Power is limited, and the best way to deal with it is by using early and accurate power analysis.
Three weeks ago, I participated in a panel on low power and modeling at the system level. It took place at DesignCon 2015 in Santa Clara, together with representatives from AMD, Avago, and Qualcomm. Interestingly enough, it gave me the opportunity to set some of the myths and dis-information about power consumption in emulation straight, but more on that later. The panel was moderated by Steve Schulz, who at the time was with Si2.
Steve emphasized that power has been an issue for some time now in all types of devices, from mobile gadgets like cell phones, tablets, and wearables, to tethered devices like servers and routers. He discussed how power is limited and the trend is not good across the categories of battery limits, supply limits, and thermal and reliability limits. The reason for putting the panel together was really driven by the need to discuss how to support effective project decision-making with early and accurate power analysis.

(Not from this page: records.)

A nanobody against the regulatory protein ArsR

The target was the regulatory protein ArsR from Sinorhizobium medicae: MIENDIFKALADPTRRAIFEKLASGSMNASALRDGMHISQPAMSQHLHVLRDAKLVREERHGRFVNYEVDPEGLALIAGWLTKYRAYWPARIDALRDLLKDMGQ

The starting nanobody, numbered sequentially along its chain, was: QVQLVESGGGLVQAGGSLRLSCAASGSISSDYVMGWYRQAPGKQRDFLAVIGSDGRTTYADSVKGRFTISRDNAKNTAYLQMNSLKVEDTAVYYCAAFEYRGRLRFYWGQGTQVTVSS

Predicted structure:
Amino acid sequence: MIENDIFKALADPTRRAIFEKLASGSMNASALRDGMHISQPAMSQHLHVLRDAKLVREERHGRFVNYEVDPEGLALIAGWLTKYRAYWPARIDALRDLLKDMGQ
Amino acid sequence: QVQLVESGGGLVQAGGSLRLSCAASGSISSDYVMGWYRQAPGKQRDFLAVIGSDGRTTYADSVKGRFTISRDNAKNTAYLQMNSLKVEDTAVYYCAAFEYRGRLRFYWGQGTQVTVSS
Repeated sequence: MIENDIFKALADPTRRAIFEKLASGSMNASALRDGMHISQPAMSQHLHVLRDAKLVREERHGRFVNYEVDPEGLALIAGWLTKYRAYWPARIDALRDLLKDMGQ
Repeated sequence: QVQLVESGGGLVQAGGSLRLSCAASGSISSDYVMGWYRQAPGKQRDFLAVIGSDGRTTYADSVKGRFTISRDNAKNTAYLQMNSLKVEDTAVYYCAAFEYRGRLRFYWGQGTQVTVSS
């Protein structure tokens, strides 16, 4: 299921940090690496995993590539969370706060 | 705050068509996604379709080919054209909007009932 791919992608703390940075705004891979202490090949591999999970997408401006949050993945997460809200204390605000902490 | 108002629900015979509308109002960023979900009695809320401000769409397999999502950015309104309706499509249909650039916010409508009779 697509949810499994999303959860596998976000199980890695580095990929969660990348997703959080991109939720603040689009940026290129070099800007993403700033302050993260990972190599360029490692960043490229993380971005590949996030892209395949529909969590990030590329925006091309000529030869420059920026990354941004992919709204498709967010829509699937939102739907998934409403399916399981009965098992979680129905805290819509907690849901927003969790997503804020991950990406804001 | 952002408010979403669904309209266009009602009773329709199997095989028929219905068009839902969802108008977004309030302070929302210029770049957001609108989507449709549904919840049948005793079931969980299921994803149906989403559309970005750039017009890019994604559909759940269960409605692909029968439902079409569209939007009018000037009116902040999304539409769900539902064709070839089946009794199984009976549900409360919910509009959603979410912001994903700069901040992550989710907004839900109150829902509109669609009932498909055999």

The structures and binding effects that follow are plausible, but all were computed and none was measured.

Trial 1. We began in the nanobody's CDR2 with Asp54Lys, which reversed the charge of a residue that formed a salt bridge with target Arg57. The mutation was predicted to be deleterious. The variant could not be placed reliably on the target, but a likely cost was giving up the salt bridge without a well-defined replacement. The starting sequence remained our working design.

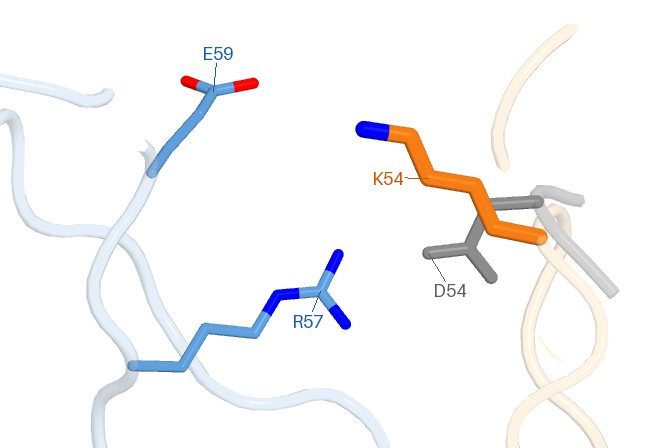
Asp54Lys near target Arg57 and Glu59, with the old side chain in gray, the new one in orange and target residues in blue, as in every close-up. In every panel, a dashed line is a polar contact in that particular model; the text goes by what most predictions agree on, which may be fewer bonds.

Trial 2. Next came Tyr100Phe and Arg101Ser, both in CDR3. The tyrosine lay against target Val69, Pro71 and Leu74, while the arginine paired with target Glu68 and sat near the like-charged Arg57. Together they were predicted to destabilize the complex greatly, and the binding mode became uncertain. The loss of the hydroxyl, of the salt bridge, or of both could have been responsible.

The way Steve set up the challenge took me on a brief trip through a personal memory lane. He compared the trends for transistor counts, single thread performance, frequency, power consumption, and number of cores per chip. I remember that in “The Free Lunch Is Over: A Fundamental Turn Toward Concurrency in Software”, he argued the imminent challenge so successfully, that I changed from a low-power synthesis company to a multicore optimization company.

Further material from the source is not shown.